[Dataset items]
-----
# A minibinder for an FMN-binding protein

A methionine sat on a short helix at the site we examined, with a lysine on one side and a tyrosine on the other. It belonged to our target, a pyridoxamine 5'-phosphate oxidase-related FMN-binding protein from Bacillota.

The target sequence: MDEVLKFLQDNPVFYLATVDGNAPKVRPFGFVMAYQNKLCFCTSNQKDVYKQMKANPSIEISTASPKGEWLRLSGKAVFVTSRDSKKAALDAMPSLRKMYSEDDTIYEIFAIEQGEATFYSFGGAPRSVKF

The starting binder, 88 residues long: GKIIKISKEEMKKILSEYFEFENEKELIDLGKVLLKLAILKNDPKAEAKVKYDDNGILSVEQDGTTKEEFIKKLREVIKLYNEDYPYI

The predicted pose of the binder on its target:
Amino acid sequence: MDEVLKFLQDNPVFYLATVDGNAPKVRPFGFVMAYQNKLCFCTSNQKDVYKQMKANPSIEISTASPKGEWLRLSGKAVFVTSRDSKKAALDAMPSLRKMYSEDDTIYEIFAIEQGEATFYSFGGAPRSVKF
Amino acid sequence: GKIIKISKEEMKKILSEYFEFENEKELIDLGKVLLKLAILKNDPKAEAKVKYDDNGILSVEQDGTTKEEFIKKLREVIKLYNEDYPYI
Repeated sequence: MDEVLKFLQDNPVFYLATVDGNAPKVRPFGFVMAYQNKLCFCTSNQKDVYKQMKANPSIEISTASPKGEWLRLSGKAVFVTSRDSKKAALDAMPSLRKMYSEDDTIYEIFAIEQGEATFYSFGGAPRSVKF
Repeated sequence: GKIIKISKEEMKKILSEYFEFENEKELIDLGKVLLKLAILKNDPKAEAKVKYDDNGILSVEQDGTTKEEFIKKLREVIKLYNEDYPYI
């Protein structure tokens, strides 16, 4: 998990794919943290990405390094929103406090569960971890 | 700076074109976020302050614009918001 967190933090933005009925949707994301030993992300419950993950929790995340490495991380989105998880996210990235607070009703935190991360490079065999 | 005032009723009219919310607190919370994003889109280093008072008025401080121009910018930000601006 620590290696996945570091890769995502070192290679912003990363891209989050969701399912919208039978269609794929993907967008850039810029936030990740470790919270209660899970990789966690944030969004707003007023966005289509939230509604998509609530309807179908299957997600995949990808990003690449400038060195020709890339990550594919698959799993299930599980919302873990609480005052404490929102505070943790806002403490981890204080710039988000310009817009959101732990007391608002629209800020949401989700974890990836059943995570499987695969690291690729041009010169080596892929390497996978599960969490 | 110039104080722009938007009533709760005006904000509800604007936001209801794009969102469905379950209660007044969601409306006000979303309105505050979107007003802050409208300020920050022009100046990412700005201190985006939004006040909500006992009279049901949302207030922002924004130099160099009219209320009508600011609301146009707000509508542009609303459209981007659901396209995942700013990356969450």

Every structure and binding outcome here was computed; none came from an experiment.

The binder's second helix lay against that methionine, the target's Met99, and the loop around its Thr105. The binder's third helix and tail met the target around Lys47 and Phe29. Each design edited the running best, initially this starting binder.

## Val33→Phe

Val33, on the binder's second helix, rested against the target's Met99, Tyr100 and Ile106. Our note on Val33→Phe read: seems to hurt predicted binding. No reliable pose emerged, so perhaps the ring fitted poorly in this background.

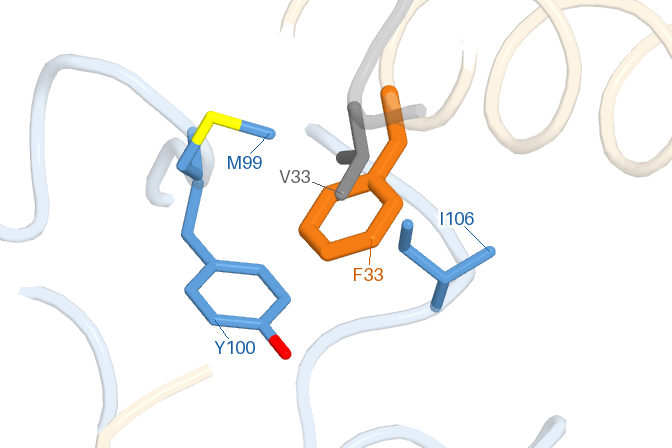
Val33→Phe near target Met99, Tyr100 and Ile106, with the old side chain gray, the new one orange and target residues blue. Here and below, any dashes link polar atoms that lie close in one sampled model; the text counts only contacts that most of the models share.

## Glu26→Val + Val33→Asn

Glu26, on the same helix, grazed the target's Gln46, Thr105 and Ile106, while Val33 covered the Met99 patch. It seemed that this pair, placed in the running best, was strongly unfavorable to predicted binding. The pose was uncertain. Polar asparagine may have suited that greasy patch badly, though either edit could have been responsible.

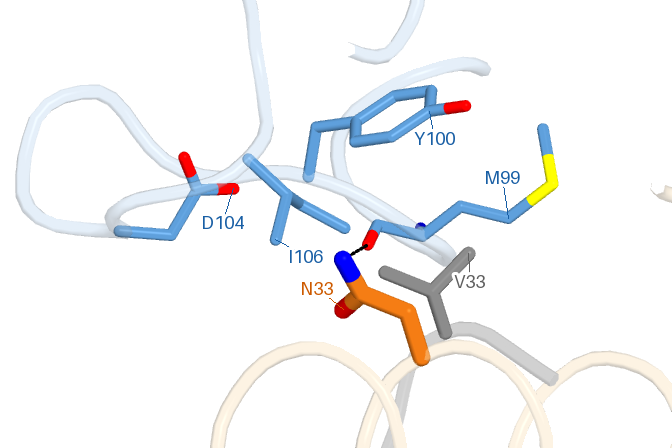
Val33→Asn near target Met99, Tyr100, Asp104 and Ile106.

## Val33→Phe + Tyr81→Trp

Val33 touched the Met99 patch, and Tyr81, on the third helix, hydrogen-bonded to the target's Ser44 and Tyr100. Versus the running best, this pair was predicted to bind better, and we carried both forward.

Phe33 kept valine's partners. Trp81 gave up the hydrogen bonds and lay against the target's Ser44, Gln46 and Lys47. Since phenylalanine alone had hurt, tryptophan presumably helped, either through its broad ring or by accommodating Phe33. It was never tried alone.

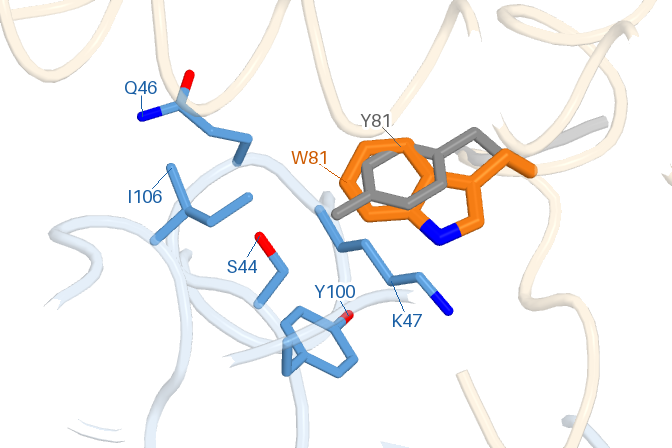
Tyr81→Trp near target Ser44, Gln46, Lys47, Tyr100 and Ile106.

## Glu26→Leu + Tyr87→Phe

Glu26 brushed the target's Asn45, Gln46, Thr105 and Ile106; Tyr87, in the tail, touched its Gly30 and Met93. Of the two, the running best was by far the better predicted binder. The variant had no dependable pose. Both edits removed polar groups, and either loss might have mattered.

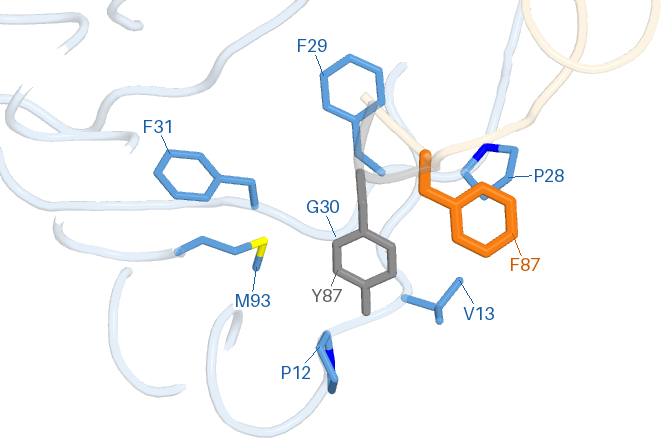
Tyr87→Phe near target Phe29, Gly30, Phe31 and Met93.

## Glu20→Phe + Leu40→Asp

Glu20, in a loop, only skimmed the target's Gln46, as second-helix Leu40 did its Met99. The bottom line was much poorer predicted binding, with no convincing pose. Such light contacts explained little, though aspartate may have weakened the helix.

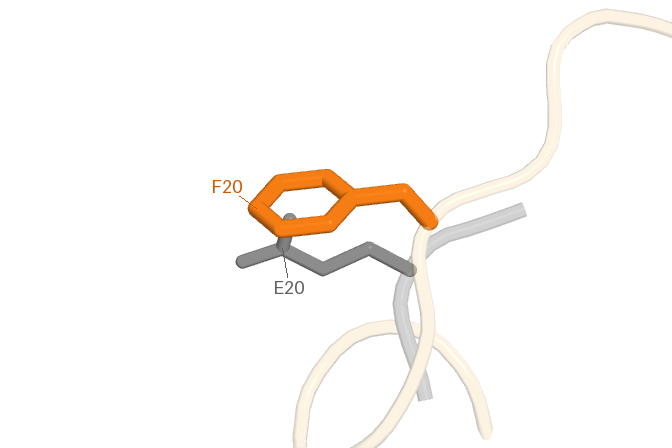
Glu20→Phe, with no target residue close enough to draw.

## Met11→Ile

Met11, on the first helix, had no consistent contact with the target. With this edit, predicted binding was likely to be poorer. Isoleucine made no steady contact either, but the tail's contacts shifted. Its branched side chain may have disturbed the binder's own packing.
-----
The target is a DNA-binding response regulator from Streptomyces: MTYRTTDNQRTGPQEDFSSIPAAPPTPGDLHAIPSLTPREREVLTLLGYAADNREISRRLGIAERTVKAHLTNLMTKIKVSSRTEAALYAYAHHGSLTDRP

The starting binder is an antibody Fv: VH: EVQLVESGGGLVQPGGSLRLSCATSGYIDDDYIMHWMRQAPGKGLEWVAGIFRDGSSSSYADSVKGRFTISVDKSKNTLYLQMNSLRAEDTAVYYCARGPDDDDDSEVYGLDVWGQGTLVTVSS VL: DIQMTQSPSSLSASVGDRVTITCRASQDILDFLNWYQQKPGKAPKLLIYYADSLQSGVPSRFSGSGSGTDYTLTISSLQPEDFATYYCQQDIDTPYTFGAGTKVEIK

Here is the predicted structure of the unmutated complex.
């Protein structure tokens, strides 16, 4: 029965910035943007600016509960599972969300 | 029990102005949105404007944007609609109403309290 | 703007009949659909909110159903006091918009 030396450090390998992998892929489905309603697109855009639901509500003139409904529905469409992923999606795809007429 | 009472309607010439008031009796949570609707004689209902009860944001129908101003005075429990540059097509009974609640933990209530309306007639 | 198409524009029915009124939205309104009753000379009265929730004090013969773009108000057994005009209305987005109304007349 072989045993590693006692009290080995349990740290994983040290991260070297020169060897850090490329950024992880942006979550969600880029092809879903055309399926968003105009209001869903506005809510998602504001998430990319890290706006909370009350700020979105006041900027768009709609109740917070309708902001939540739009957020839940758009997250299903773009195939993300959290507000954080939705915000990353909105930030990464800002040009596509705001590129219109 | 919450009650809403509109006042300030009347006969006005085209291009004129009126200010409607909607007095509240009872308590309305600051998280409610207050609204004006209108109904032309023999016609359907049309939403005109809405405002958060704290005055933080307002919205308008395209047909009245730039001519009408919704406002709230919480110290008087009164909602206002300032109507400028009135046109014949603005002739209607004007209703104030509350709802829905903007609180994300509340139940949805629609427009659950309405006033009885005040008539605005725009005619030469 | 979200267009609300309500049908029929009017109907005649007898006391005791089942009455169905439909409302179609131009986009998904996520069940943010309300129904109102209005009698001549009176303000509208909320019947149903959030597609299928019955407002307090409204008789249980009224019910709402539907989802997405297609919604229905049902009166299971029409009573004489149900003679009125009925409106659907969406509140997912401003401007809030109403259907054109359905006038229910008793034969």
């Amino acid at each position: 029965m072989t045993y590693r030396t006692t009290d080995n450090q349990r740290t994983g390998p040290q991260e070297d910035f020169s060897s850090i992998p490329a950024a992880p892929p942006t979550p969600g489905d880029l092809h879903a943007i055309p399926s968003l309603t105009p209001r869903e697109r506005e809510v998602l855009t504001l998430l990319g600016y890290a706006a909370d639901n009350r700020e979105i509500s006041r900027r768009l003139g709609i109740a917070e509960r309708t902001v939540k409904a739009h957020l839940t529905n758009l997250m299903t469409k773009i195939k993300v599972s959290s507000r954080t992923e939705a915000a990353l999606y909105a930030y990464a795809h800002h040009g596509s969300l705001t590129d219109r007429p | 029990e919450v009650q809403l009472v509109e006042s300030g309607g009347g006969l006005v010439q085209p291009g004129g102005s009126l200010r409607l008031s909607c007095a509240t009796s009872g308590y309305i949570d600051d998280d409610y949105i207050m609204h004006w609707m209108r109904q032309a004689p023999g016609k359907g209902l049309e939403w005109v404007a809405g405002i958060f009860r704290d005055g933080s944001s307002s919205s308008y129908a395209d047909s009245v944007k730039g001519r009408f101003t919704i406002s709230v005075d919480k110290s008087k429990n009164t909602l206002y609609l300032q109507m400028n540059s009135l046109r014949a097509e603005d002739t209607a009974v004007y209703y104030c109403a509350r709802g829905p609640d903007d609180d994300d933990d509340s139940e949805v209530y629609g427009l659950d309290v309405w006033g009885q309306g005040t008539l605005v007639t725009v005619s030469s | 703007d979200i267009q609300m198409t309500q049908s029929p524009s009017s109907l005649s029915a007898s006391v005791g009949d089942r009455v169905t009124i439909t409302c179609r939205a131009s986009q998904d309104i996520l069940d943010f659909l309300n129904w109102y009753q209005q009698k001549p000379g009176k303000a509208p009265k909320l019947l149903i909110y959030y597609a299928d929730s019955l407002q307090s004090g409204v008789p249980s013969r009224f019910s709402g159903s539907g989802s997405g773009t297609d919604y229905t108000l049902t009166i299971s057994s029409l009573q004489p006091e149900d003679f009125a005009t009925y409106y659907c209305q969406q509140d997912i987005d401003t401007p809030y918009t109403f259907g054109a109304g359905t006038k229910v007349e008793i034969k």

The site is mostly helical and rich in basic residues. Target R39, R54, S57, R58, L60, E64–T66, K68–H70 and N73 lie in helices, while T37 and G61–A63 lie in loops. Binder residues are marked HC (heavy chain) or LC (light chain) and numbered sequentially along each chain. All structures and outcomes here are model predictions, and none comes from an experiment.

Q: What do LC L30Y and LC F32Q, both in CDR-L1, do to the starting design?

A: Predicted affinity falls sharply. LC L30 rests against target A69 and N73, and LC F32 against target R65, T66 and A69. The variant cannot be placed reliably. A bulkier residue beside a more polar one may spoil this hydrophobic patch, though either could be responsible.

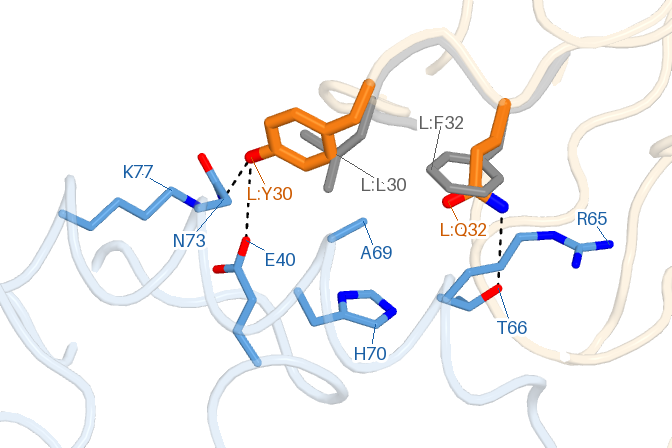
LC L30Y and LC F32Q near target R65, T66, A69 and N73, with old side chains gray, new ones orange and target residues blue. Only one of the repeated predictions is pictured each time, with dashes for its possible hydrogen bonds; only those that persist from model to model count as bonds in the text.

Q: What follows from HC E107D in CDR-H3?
-----
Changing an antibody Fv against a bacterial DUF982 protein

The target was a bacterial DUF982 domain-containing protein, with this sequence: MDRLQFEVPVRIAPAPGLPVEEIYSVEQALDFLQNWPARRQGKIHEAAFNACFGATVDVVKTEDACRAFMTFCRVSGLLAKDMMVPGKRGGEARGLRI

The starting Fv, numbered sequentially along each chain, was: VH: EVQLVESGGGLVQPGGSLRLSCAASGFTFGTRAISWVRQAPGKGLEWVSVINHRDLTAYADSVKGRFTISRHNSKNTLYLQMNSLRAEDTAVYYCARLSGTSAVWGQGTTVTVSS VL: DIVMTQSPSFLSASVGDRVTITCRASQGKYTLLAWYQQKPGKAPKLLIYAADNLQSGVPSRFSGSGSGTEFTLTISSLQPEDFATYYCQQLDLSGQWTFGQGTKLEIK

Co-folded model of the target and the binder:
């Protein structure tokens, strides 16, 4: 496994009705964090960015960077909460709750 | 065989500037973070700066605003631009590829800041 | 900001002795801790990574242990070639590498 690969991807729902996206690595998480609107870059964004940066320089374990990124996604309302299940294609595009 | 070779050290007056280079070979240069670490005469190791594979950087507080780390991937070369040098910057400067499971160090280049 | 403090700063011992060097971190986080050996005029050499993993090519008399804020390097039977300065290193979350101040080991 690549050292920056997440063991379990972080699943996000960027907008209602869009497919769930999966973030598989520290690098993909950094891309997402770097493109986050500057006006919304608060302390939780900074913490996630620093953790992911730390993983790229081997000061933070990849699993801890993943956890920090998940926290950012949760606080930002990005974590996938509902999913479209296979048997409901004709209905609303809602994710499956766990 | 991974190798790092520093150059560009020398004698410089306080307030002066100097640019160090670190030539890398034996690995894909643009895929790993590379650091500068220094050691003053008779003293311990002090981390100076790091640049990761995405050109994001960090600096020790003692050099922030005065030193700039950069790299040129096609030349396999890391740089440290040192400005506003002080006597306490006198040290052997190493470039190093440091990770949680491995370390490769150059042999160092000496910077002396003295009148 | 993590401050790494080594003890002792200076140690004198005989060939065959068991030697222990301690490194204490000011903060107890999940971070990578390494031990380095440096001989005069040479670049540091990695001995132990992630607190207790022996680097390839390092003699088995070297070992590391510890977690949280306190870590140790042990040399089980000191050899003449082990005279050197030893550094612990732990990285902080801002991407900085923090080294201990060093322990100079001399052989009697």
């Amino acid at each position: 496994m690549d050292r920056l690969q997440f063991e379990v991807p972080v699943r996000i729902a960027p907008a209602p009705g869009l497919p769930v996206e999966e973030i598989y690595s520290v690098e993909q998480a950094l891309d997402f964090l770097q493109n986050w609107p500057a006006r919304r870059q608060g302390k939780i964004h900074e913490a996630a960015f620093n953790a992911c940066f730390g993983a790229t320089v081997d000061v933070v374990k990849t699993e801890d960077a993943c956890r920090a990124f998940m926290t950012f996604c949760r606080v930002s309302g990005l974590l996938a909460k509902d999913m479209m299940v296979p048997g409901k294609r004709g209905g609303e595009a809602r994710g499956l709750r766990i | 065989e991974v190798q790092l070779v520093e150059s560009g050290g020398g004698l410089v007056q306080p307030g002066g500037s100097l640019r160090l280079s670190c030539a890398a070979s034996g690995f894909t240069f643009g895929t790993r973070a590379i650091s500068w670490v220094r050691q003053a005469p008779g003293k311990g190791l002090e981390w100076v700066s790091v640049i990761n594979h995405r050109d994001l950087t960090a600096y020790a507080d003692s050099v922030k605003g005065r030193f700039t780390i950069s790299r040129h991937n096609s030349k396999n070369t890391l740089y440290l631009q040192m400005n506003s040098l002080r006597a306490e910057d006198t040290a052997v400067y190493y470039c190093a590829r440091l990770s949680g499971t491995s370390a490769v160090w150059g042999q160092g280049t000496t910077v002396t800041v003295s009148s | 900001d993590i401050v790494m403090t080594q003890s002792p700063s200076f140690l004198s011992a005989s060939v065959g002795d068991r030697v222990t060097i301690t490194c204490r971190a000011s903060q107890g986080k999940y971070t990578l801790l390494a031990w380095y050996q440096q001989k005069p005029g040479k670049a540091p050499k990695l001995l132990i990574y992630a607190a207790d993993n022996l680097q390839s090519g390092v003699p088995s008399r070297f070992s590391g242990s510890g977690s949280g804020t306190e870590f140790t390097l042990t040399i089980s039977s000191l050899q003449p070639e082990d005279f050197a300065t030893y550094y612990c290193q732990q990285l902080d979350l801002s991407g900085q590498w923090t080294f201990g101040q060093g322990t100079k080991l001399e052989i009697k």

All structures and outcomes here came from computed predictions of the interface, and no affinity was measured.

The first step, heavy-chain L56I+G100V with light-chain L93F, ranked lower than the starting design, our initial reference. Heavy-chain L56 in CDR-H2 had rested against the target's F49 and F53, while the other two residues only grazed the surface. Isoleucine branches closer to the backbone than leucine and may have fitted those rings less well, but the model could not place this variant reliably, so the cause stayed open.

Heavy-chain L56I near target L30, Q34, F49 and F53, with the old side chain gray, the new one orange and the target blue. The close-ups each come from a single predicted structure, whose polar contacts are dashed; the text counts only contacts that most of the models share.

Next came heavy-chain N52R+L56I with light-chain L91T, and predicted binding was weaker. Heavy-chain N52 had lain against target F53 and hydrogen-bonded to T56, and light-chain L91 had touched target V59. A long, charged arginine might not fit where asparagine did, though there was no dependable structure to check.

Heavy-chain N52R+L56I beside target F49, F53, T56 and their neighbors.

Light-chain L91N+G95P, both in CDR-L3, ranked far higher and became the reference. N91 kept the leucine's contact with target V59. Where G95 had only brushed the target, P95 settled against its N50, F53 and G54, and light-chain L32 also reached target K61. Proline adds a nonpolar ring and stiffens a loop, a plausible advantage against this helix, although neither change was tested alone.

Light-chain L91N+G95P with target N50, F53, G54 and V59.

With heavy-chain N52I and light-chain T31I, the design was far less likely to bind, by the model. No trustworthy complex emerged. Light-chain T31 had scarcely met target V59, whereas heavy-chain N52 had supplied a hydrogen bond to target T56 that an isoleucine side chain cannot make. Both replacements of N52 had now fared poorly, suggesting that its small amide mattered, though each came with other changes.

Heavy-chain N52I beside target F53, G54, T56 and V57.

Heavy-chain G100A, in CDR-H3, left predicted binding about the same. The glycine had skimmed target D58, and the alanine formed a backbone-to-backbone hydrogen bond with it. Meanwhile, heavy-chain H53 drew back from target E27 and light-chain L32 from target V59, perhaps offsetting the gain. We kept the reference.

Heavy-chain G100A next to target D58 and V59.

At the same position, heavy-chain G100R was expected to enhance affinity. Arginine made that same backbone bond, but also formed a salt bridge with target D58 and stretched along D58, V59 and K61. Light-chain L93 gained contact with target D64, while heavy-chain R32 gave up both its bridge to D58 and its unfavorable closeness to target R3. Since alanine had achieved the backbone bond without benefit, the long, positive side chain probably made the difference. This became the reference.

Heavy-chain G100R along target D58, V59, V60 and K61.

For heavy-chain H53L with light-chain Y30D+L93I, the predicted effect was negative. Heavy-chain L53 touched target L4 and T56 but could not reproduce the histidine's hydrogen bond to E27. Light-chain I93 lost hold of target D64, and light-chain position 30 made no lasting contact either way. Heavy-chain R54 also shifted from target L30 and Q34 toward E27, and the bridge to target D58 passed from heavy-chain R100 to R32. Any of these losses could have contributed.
-----
WHAT NEEDS TO BE DONE: Reproduce, word for word and in full, only the lines above that start at the line with "Glu20→Phe, with no" and run through the line with "Met11, on the", both ends included.

EXERCISE RESULT:
Glu20→Phe, with no target residue close enough to draw.

## Met11→Ile

Met11, on the first helix, had no consistent contact with the target. With this edit, predicted binding was likely to be poorer. Isoleucine made no steady contact either, but the tail's contacts shifted. Its branched side chain may have disturbed the binder's own packing.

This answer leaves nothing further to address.